-- Activity --
Look through the material below and copy every line containing the word "computed".

-- Material supplied --
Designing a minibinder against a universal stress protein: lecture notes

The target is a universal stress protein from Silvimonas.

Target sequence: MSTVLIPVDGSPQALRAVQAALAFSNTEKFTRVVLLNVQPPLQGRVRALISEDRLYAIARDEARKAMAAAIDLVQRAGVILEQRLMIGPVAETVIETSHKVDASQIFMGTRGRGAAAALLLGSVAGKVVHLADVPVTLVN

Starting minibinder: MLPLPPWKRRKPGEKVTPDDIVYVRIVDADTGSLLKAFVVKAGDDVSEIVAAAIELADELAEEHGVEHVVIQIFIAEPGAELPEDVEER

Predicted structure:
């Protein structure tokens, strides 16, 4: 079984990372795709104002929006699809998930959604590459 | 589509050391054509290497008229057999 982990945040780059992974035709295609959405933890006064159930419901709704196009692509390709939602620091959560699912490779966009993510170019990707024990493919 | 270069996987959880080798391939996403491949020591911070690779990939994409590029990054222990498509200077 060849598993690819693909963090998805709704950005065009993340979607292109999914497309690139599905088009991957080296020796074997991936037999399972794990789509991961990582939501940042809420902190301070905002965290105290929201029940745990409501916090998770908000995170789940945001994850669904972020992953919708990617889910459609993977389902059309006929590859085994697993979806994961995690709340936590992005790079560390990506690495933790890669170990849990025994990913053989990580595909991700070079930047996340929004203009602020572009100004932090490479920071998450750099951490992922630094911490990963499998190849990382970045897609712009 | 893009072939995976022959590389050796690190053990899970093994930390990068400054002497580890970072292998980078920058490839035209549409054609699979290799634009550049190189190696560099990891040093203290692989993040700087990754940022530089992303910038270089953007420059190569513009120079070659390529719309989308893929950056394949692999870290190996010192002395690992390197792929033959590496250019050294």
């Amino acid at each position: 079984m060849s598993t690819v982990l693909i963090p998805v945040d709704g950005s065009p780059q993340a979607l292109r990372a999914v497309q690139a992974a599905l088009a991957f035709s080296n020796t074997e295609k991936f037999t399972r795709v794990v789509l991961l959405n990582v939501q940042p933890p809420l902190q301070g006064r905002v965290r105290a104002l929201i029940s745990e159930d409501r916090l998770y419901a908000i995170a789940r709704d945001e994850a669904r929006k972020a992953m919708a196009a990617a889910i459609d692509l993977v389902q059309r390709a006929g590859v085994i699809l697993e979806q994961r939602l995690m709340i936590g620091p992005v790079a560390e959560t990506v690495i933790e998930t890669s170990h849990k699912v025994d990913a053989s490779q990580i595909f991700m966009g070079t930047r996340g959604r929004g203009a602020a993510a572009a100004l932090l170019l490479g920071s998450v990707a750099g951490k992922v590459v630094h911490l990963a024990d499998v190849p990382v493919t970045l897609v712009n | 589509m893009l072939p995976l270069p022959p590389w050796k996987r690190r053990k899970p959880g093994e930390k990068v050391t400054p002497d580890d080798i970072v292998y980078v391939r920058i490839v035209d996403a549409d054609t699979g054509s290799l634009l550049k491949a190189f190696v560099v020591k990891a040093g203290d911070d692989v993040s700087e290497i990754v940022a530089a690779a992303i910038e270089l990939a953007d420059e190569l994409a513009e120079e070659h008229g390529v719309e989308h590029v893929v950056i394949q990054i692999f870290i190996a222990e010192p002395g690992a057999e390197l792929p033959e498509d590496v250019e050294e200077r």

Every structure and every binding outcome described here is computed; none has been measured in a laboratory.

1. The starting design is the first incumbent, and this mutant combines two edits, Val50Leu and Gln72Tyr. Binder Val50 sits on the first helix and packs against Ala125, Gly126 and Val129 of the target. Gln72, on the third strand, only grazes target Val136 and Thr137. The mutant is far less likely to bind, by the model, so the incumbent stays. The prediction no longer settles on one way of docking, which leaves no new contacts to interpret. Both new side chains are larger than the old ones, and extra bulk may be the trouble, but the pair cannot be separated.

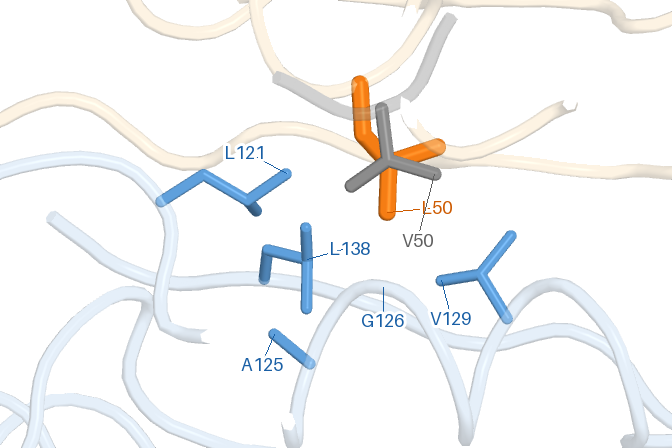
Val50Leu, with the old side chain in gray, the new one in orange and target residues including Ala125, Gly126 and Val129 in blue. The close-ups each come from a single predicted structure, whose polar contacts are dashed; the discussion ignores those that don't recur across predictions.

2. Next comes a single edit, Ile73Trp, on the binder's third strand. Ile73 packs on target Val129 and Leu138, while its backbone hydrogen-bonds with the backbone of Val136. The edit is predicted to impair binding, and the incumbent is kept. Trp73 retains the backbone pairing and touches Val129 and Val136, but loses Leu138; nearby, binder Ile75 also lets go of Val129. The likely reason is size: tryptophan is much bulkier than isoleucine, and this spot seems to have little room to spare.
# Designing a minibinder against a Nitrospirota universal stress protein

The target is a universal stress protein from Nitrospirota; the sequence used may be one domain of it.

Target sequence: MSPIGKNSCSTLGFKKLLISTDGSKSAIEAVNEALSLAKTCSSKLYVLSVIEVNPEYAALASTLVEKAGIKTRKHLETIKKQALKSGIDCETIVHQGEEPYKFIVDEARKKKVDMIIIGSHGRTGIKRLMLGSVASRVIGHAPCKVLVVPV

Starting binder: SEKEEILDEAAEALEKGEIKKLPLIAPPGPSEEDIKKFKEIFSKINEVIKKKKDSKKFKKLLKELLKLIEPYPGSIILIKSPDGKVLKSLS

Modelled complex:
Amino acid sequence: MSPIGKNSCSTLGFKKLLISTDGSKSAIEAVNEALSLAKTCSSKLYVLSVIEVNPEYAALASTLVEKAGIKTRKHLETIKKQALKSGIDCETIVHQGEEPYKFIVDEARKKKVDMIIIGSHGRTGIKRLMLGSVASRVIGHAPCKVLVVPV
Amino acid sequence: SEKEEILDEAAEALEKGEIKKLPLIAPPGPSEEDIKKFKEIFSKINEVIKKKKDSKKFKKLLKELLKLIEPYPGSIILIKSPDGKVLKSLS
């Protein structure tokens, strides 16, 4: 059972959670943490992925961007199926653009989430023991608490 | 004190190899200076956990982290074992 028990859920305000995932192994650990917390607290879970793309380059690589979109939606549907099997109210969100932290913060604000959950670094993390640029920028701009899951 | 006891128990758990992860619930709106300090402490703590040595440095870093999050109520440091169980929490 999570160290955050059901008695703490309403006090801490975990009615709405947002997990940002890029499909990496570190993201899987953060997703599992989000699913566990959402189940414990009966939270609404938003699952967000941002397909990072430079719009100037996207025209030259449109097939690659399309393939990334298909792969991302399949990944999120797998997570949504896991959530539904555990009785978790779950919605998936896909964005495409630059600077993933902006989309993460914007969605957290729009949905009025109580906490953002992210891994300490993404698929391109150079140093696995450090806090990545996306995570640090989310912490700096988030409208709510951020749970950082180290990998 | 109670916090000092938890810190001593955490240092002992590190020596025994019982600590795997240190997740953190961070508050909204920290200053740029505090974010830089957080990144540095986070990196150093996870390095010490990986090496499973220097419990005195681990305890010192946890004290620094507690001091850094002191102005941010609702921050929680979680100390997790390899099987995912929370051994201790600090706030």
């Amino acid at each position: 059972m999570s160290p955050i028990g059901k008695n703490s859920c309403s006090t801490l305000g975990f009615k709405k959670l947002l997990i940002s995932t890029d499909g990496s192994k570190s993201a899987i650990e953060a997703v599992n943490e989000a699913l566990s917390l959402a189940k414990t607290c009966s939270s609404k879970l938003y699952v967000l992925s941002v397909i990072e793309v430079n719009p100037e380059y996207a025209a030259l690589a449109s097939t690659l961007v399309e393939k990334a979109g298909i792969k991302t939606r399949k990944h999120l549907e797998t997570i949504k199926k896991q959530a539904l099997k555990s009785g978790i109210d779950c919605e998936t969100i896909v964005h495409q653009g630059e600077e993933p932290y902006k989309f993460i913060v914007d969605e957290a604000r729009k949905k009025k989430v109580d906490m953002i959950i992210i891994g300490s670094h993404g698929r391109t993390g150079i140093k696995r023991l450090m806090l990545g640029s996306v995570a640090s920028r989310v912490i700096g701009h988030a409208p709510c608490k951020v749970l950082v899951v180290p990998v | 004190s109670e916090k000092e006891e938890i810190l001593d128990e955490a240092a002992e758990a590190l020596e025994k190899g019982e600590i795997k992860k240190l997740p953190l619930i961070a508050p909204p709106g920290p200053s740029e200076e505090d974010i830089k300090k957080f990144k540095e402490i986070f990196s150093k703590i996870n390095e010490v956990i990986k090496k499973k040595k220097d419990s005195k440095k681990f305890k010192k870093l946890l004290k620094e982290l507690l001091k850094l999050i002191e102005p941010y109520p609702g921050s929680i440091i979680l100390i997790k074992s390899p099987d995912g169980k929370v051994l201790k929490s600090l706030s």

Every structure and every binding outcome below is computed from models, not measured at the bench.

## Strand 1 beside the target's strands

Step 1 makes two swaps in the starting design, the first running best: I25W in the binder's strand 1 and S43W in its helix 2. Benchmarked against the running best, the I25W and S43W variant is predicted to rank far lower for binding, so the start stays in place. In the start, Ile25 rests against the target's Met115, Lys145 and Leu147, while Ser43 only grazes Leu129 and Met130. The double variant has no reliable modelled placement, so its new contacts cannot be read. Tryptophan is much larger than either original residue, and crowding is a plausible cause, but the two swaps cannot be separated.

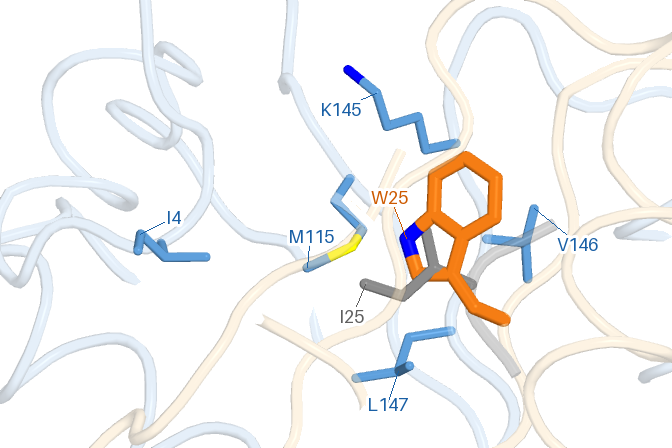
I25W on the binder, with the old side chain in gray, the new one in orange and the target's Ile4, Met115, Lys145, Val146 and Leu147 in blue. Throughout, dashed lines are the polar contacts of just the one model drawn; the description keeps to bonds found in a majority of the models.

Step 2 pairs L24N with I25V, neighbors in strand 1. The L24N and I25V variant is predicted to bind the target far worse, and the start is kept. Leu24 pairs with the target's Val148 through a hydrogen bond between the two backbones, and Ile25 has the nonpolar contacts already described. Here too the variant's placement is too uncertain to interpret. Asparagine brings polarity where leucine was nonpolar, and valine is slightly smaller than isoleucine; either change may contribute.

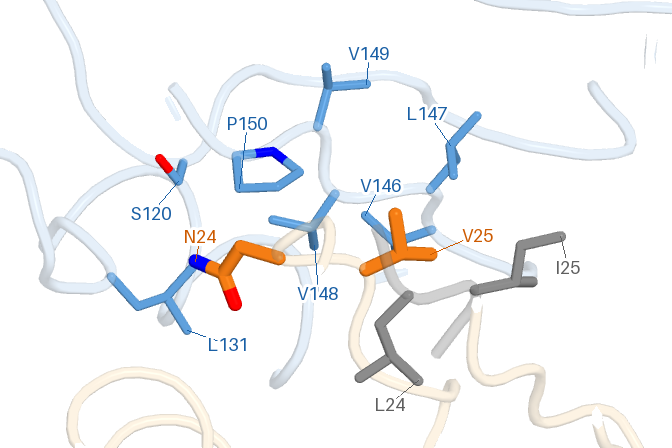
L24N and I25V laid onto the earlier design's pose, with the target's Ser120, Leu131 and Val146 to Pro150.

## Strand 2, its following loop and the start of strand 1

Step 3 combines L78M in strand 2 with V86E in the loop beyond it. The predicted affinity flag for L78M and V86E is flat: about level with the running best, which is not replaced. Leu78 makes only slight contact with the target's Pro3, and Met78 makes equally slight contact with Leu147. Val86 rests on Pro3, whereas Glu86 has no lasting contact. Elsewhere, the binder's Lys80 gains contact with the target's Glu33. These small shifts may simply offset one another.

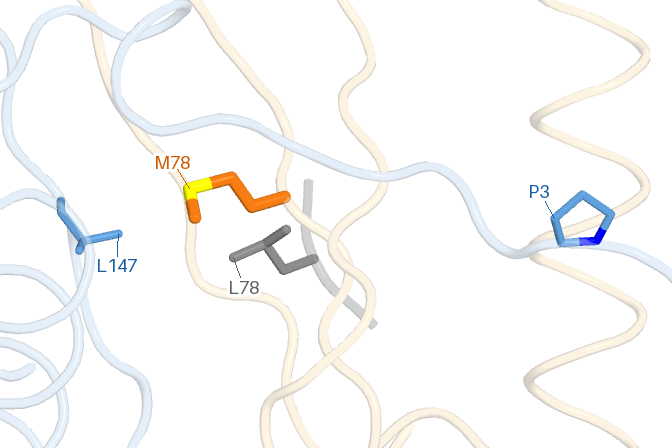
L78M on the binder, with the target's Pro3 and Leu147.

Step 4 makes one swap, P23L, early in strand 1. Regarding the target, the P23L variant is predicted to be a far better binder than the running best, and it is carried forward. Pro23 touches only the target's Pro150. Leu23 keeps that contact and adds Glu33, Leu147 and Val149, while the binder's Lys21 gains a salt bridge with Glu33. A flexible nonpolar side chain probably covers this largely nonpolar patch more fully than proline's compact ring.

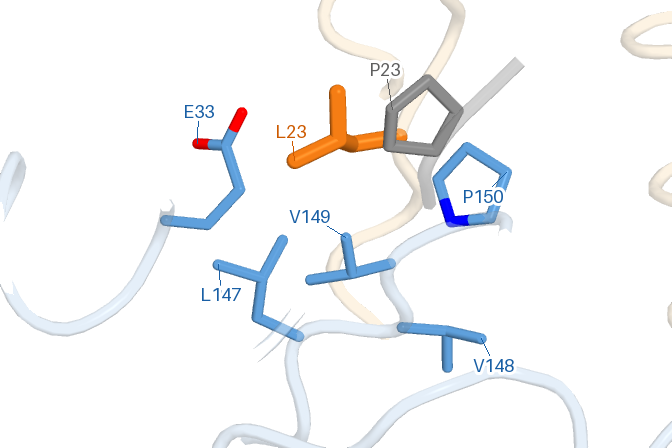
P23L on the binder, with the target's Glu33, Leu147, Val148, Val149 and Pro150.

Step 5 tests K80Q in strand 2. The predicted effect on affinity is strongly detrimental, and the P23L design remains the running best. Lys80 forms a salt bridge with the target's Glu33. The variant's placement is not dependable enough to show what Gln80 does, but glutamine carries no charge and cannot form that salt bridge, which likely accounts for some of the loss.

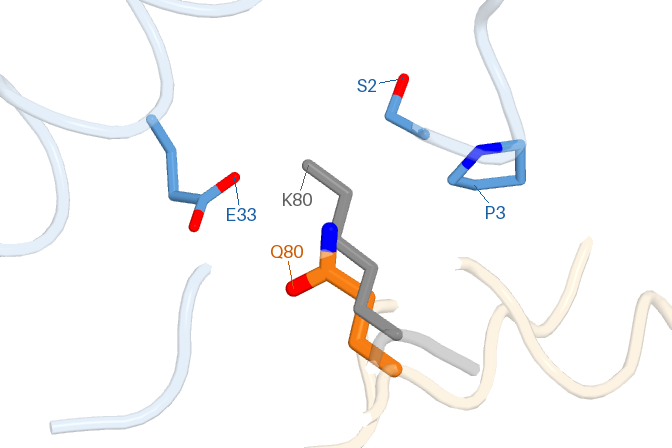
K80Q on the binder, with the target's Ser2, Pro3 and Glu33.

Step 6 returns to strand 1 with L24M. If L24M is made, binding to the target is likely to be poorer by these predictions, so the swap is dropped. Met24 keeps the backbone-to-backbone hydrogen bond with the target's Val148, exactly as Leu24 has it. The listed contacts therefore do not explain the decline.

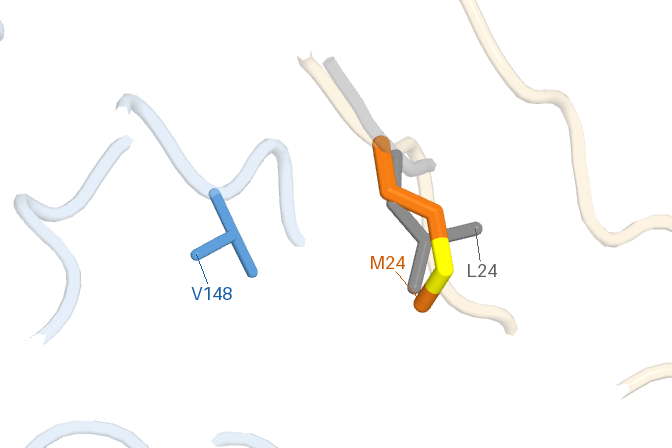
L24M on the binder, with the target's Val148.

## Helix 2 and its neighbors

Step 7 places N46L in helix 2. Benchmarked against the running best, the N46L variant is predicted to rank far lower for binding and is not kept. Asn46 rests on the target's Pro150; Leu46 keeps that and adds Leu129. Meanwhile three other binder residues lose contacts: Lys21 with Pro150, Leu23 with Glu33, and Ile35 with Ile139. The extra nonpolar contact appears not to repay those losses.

-- Final answer --
Every structure and every binding outcome described here is computed; none has been measured in a laboratory.
Every structure and every binding outcome below is computed from models, not measured at the bench.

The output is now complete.